Human attention moves up the stack. Engineers spend less time reading patches and more time reading specs, graph diffs, and post-incident logs. The skill that gets rare and expensive isn’t writing code or even reading it — it’s articulating invariants the system must maintain, and noticing when a graph delta means one of them is quietly slipping. “Senior engineer” comes to mean “the person who can tell you which signals are worth watching this quarter,” not “the person who reviews the most PRs.”

New roles appear, awkwardly named. Someone owns the review pipeline itself — tunes the agents, watches their false positive rate, decides which classes of finding escalate to humans. Call them a review engineer, an audit lead, a systems steward; the title will lag the work by a decade. Compliance and security will get there first, because they already think this way.

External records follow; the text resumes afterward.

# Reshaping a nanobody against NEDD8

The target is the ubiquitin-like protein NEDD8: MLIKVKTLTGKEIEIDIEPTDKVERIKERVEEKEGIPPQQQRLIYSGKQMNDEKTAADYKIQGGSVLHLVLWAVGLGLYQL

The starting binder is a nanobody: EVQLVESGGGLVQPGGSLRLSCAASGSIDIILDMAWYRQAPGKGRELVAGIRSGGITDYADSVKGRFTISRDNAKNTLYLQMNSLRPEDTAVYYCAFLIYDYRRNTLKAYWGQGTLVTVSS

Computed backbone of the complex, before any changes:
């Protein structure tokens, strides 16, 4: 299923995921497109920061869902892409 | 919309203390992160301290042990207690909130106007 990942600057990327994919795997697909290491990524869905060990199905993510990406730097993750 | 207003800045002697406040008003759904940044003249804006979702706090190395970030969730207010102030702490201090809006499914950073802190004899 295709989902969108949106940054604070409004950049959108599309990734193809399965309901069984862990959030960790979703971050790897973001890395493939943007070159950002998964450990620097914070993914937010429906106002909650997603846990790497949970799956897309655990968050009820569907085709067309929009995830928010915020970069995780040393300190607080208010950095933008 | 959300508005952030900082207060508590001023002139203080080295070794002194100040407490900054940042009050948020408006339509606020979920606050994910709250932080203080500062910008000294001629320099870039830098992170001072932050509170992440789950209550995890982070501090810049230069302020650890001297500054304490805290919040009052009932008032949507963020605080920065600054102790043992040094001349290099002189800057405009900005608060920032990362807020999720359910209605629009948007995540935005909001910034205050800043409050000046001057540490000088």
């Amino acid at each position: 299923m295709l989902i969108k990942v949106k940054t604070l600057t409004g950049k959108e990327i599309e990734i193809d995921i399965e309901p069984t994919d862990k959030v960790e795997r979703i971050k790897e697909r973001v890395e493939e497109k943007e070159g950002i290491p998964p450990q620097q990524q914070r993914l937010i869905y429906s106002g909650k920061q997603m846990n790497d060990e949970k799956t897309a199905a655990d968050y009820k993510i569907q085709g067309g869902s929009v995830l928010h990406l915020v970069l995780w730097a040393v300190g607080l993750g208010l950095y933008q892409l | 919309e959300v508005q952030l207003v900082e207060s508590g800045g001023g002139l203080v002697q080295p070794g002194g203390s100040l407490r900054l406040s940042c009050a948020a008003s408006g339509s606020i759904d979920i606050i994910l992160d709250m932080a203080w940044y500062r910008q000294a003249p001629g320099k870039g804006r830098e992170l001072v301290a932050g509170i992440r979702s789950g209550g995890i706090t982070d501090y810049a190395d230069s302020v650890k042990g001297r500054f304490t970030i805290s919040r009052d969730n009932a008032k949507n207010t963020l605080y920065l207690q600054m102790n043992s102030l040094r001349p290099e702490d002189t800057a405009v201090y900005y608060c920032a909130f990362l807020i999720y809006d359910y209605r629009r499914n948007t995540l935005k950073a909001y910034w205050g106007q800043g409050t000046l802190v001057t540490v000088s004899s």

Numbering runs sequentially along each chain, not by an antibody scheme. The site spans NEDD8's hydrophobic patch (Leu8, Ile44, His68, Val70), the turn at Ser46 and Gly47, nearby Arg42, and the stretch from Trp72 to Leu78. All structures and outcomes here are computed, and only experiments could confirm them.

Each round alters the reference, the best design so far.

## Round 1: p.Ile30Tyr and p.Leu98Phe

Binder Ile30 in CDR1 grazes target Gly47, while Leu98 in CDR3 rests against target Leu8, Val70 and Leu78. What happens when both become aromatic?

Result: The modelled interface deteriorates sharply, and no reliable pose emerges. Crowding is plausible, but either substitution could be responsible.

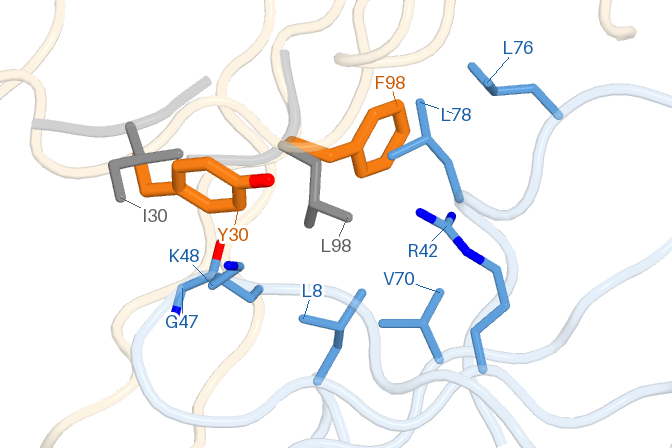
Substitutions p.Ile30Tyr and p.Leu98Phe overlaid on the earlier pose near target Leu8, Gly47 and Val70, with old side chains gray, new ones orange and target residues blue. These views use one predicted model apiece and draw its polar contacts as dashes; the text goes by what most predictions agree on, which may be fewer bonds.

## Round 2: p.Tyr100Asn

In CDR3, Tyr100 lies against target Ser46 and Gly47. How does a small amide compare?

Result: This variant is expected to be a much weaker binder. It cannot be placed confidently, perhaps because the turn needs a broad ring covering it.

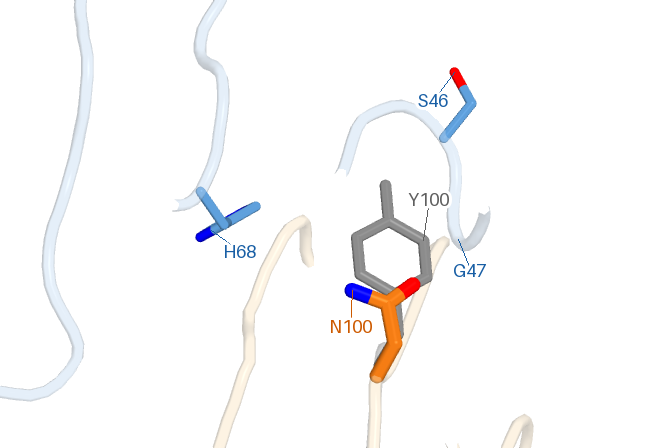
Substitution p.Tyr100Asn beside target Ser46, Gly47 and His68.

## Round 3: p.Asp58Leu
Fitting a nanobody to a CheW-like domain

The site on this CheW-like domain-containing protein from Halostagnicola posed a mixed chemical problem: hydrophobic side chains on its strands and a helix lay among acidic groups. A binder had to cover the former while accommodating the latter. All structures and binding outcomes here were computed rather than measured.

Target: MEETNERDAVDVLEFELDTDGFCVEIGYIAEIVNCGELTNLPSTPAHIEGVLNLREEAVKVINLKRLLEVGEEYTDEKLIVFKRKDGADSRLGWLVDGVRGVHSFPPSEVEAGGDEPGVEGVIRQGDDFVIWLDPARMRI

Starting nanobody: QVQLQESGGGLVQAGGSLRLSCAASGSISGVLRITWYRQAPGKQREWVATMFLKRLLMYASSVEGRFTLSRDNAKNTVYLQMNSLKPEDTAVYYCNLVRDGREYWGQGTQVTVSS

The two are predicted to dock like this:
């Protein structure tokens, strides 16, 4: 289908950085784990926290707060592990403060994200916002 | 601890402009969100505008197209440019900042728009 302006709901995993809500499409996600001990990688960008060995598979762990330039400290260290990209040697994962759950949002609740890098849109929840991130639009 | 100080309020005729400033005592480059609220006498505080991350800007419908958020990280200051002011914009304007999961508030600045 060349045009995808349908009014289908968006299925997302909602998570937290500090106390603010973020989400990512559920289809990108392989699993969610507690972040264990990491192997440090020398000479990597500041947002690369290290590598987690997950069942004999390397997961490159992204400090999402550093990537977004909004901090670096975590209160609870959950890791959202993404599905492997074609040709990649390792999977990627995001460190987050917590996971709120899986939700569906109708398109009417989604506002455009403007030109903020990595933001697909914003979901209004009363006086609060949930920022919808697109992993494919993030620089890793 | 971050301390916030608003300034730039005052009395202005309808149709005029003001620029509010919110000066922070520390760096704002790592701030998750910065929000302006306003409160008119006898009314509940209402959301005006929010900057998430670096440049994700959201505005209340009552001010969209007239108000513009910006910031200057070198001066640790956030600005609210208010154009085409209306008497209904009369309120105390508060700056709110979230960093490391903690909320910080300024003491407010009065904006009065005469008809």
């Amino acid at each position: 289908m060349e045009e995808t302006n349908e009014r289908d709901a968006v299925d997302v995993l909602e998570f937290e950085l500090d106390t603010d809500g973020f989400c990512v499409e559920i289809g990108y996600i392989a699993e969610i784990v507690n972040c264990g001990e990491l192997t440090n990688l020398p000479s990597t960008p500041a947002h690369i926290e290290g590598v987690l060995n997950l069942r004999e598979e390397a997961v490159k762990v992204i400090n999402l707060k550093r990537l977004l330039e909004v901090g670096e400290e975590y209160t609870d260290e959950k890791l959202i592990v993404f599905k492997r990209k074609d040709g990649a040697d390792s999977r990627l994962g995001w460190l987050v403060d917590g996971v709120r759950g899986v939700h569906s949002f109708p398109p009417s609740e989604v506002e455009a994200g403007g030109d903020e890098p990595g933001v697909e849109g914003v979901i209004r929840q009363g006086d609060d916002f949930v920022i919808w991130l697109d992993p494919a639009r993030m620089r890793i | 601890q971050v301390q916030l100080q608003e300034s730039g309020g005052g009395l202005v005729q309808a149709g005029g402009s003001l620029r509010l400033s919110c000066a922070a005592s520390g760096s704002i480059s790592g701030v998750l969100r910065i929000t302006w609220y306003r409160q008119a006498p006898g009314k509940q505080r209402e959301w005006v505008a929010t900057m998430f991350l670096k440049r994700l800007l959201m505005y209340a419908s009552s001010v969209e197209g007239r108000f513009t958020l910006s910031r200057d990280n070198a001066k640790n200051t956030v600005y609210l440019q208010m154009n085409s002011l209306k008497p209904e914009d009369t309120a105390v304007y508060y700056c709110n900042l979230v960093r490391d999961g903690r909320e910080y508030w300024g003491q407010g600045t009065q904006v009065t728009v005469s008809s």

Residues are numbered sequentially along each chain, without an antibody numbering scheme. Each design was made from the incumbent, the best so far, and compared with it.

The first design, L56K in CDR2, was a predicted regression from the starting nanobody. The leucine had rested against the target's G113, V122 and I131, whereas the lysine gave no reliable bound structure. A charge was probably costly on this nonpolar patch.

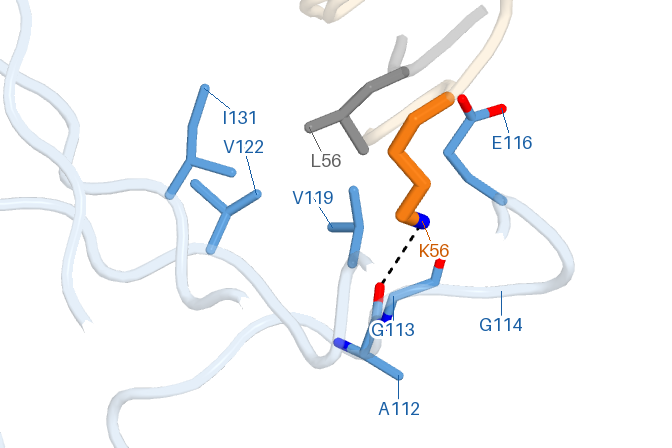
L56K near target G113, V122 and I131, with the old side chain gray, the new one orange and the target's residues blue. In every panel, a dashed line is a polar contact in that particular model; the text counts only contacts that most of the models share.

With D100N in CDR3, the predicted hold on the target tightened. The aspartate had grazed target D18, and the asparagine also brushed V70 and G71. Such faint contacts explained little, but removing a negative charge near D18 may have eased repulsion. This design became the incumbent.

The default merge story changes. Today, merge means “approved by a human.” Tomorrow, merge means “passed a battery of automated checks, sampled into a human review stream, and observable post-deploy via behavior diff.” Human approval becomes a sample, not a gate. This will feel wrong to engineers trained on the current ritual, in the same way that “deploy without a release manager” felt wrong in 2010.

The tools that win look nothing like GitHub. GitHub will add an AI review tab; so will GitLab. That’s not the interesting move. The interesting move is the tool whose first abstraction is the system graph, whose second is the spec, and whose third — almost as an afterthought — is the diff. That tool may come from an incumbent pivoting hard, but more likely it comes from a team building greenfield, with no PR-shaped legacy to drag forward. Whoever ships it will look, in retrospect, like the team that shipped the pull request itself in 2008: solving a problem the previous generation of tools couldn’t see clearly because the substrate hadn’t shifted yet.

Today Tomorrow
Review = read the diff Review = a pipeline of differently-shaped checks
One human approves before merge Sampling decides which merges a human ever sees
The PR page is the review surface The PR page is a thin UI over a pipeline that ran elsewhere
Senior engineer = reviews the most PRs Senior engineer = articulates invariants and reads graph deltas
Tools center the diff Tools center the system graph and the spec
Approval is the gate Behavior diff in shadow traffic is the gate

The pull request was a good answer to a question we no longer ask the same way. The next primitive isn’t a better PR. It’s a different question.